Lancet Oncology tarafından gerçekleştirilen yeni bir araştırma, 2020’de toplam 741.300 yeni teşhis edilmiş kanser vakasının alkol tüketimiyle ilişkili olduğunun tahmin edildiğini ortaya koydu. Bu rakam, dünya çapındaki tüm kanser teşhislerinin yüzde 4,1’ini temsil ediyor ve alkol almanın kanserojen etkileri hakkında kamuyu daha fazla bilgilendirmek gerektiğini gösteriyor.

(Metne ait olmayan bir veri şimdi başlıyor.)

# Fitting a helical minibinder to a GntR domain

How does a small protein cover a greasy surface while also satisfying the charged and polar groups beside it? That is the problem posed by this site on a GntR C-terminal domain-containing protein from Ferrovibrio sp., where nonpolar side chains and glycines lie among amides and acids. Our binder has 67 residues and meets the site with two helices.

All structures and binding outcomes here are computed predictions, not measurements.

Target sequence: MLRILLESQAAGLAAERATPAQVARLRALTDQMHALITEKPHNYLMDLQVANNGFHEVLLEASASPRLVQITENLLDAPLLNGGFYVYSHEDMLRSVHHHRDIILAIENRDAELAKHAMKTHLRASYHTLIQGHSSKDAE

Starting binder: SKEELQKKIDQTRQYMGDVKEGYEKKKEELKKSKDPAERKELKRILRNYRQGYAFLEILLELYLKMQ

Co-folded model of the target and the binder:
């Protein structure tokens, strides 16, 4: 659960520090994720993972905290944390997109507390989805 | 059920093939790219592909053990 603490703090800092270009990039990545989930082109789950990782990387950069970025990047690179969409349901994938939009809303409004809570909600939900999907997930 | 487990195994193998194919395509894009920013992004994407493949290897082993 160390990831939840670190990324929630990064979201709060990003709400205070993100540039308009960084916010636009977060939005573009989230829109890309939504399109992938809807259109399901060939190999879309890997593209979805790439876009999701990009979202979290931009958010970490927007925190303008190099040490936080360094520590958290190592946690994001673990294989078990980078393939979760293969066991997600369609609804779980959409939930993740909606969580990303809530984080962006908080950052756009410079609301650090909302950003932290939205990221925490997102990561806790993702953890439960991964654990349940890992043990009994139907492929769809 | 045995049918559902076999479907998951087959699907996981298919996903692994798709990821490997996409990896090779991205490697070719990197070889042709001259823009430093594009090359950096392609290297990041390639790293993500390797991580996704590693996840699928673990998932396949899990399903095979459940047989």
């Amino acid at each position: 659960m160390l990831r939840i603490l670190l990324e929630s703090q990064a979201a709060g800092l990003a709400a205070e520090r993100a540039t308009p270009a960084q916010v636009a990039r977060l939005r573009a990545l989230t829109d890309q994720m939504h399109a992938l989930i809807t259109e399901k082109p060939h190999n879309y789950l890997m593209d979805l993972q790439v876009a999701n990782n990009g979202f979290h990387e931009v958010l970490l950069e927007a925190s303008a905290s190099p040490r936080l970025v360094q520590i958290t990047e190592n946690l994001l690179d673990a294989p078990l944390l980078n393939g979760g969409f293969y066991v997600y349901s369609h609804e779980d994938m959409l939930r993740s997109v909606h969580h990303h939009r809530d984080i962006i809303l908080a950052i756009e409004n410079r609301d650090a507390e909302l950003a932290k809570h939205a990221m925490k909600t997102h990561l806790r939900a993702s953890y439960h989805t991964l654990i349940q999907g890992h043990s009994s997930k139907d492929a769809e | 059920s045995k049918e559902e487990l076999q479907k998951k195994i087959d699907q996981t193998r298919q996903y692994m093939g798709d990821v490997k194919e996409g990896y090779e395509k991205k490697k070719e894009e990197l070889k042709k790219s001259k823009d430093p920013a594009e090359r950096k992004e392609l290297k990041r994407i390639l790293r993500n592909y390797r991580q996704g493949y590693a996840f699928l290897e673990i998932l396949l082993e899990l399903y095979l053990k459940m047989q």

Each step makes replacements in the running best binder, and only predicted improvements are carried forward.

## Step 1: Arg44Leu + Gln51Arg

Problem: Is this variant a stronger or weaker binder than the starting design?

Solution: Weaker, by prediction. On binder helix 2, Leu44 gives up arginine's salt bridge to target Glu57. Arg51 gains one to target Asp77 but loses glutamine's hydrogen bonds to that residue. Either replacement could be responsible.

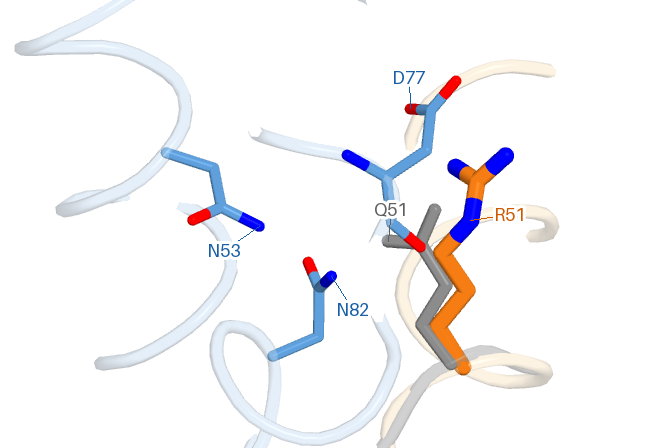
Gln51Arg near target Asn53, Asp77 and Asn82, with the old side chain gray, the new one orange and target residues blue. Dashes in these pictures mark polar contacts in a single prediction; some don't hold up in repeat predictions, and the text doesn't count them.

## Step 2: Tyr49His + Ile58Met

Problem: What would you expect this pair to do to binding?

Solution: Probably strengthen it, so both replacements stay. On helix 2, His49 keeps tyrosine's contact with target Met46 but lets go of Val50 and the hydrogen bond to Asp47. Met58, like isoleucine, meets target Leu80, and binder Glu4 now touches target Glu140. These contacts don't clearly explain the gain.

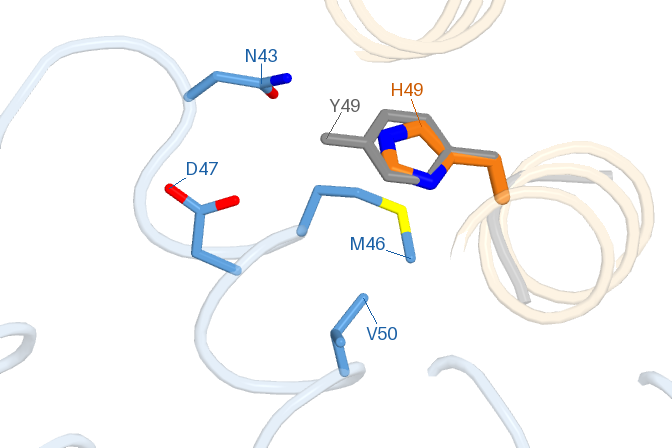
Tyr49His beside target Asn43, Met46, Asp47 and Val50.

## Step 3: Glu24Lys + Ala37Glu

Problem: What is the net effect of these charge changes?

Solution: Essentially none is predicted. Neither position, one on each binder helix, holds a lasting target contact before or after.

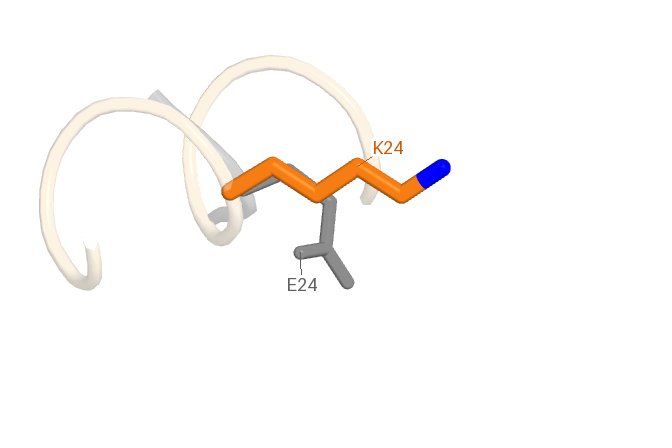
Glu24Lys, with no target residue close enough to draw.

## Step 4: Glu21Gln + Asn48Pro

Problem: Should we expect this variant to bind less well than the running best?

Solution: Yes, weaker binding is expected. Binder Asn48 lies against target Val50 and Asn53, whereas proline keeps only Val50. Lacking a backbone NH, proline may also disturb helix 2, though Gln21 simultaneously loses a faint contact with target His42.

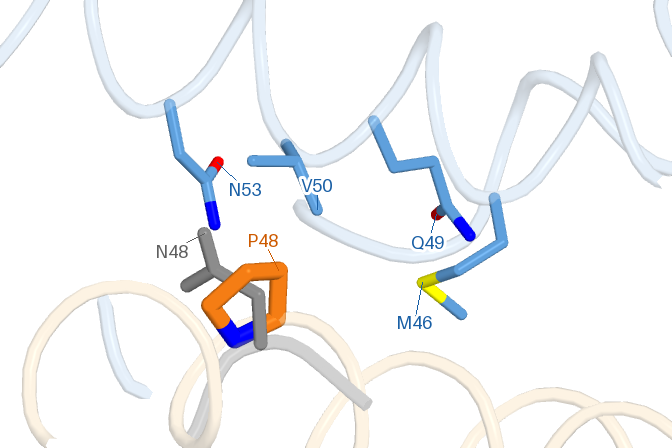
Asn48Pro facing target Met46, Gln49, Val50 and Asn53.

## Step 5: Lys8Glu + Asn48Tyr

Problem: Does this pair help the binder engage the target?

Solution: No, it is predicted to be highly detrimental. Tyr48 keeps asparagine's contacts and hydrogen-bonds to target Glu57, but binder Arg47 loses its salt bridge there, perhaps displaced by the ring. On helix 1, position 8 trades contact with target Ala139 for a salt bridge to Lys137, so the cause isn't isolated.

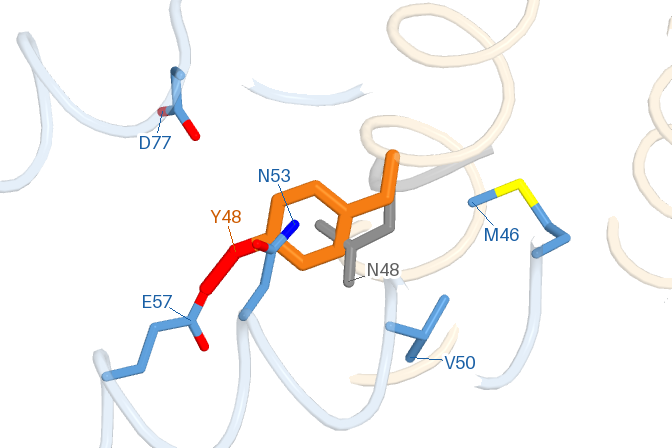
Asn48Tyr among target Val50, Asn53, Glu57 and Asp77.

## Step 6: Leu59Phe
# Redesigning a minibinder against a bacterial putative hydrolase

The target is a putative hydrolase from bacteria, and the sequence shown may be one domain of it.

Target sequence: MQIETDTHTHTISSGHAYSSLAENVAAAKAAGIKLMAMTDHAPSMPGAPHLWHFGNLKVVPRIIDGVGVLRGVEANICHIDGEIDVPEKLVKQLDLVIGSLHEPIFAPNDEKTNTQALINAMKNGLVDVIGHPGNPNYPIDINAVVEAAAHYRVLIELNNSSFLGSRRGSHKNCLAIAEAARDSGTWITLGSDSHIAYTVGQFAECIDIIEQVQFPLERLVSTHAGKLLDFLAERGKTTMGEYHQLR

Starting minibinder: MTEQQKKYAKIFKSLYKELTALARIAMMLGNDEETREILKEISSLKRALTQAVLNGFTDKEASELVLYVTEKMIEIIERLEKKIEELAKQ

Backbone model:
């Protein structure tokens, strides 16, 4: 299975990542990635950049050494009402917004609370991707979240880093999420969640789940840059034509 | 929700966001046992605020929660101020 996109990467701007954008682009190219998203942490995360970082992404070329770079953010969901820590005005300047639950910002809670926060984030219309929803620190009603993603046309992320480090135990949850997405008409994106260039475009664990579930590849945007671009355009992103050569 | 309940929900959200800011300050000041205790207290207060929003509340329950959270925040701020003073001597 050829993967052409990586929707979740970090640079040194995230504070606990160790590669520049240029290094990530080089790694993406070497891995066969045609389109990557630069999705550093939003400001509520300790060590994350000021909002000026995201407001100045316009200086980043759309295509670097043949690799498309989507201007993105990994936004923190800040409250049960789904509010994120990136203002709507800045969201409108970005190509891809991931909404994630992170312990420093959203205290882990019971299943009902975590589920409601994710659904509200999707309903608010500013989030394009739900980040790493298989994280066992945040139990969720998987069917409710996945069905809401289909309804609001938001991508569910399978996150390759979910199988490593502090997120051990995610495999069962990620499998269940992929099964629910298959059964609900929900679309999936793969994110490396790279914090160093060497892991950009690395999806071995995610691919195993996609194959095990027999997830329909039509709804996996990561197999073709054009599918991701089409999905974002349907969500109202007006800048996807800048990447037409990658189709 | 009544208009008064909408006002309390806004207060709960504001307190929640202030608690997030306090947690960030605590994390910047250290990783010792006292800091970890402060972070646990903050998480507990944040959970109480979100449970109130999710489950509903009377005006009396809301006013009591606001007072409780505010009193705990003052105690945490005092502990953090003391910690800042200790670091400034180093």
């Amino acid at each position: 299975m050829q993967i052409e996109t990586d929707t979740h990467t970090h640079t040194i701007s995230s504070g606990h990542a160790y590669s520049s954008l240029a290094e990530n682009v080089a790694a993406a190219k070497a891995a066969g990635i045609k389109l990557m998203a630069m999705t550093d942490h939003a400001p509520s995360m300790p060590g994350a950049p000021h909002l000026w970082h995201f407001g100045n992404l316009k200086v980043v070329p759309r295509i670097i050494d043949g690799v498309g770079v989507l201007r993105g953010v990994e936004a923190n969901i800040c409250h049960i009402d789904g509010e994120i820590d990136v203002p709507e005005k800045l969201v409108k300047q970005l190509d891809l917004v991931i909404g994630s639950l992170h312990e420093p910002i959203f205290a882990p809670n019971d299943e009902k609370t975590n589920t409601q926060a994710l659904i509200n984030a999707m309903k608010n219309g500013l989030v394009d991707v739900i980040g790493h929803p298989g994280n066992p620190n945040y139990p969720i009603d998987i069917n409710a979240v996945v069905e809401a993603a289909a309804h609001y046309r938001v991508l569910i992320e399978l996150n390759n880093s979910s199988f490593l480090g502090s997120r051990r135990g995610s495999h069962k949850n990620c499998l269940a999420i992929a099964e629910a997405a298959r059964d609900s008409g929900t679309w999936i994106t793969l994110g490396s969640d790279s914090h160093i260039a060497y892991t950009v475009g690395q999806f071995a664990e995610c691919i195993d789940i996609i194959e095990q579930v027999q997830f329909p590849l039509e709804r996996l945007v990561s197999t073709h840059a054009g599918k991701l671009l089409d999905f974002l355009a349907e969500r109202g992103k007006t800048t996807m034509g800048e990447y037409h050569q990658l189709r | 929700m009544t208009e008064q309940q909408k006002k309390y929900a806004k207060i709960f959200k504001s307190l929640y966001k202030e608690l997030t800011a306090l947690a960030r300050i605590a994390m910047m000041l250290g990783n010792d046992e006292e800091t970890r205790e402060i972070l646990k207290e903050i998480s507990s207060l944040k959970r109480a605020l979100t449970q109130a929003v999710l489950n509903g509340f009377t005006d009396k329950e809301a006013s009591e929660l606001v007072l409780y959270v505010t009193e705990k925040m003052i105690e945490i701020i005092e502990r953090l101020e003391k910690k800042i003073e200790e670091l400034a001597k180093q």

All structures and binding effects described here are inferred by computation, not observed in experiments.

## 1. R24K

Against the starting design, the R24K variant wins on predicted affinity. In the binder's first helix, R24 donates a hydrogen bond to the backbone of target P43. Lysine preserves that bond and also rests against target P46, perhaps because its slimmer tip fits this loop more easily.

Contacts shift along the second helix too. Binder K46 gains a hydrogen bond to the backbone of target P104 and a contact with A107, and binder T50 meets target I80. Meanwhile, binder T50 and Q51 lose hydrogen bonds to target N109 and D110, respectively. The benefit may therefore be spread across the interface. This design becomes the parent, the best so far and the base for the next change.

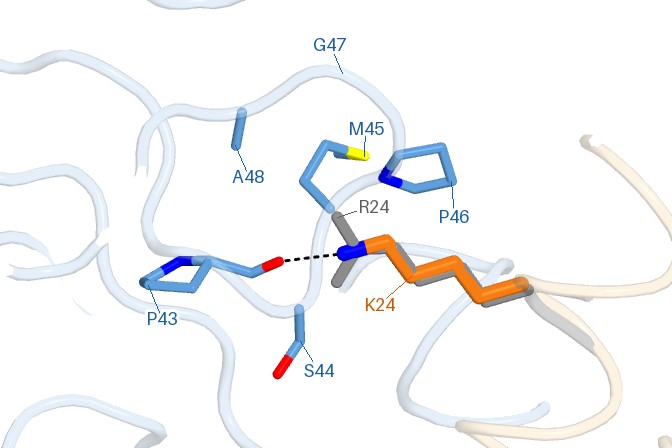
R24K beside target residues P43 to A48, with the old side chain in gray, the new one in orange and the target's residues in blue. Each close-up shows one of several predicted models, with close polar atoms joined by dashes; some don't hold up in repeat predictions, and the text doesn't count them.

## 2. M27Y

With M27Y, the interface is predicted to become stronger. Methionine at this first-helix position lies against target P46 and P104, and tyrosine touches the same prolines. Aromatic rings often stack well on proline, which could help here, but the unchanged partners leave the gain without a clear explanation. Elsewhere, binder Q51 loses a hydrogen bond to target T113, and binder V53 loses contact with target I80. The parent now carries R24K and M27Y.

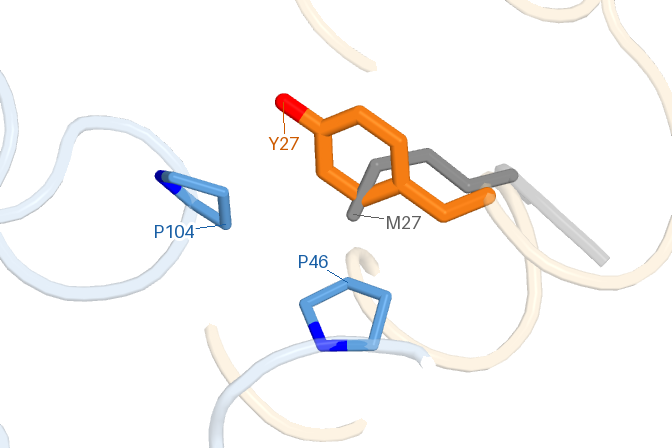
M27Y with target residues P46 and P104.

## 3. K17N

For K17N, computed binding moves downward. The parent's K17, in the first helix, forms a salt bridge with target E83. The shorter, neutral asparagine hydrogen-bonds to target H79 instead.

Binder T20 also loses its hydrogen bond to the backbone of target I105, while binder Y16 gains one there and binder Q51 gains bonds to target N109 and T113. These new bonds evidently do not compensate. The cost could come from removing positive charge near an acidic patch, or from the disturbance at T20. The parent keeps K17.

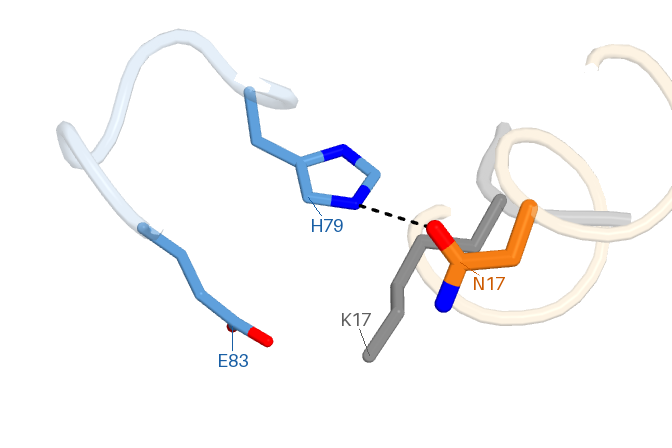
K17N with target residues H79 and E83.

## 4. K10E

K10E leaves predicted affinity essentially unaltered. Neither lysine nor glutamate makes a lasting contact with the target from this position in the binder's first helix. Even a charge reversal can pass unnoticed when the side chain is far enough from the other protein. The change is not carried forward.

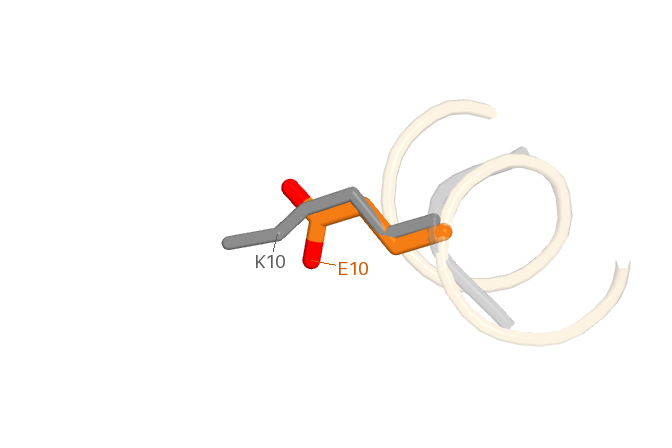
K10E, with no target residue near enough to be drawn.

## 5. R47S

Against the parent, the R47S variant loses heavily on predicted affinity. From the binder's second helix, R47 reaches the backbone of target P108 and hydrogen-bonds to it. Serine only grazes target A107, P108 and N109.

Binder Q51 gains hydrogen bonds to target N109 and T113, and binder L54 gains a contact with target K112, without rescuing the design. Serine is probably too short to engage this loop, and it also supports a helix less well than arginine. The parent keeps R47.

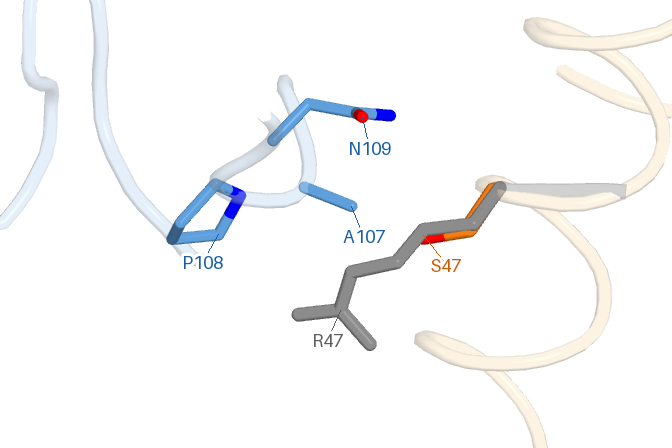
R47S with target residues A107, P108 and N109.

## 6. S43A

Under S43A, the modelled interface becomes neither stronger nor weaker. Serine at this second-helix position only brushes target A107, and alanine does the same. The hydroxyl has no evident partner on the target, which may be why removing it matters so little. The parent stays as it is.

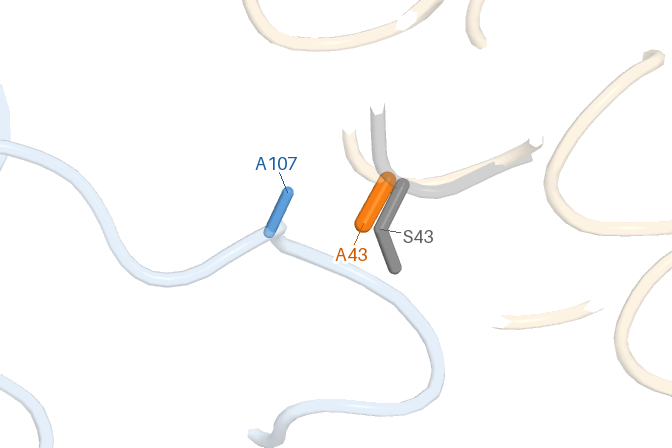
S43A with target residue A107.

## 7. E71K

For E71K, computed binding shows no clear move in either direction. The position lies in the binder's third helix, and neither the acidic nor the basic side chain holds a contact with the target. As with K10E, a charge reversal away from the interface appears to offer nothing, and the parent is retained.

Düzenli alkol almanın, karaciğer, meme, kolon ve ağız kanserleri gibi alkol tüketimiyle iyi kurulmuş nedensel bağlantılara sahip olan belirli kanser türlerinin gelişimine katkıda bulunduğu düşünülüyor. Bu, büyük ölçüde etanolün kanserojen bir metaboliti olan asetaldehitin DNA’ya ve diğer hücresel bileşenlere zarar veren etkilerinden kaynaklanıyor. Alkol, östrojenler ve androjenler gibi hormonların düzenlenmesini de bozabilirken, etanol, sigarada bulunanlar gibi diğer kanserojen kimyasallar için bir çözücü olarak rol oynayabiliyor.
Alkol kullanımının kanser gelişimi üzerindeki etkisini hesaplamak için, çalışma yazarları 2010 yılında dünyanın her ülkesinde alkol üretimi, satışı ve tüketimi ile ilgili veriler elde etti. Araştırmacılara göre, “alkol alımı ve kanser teşhisi arasında on yıllık bir gecikme süresi bekleniyor“, yani 2020’de teşhis edilen kanserlerin on yıl öncesine ait alkol içme istatistikleriyle bağlantılı olması muhtemel.
Araştırmacılar bu verileri kullanarak, her ülkede kişi başına alkol alımı için bir tahmin oluşturdular ve daha sonra 2020’deki küresel kanser vakalarıyla çapraz referans yaptılar. Bunu yaparken, ağır içki tüketiminin (günde altıdan fazla alkol içeren içecek) 2020’de 346.400 kanser teşhisiyle bağlantılı olduğunu ortaya çıkardılar. Bu rakam, geçen yıl alkolle ilişkili tüm kanser vakalarının yüzde 47’sini oluşturuyor.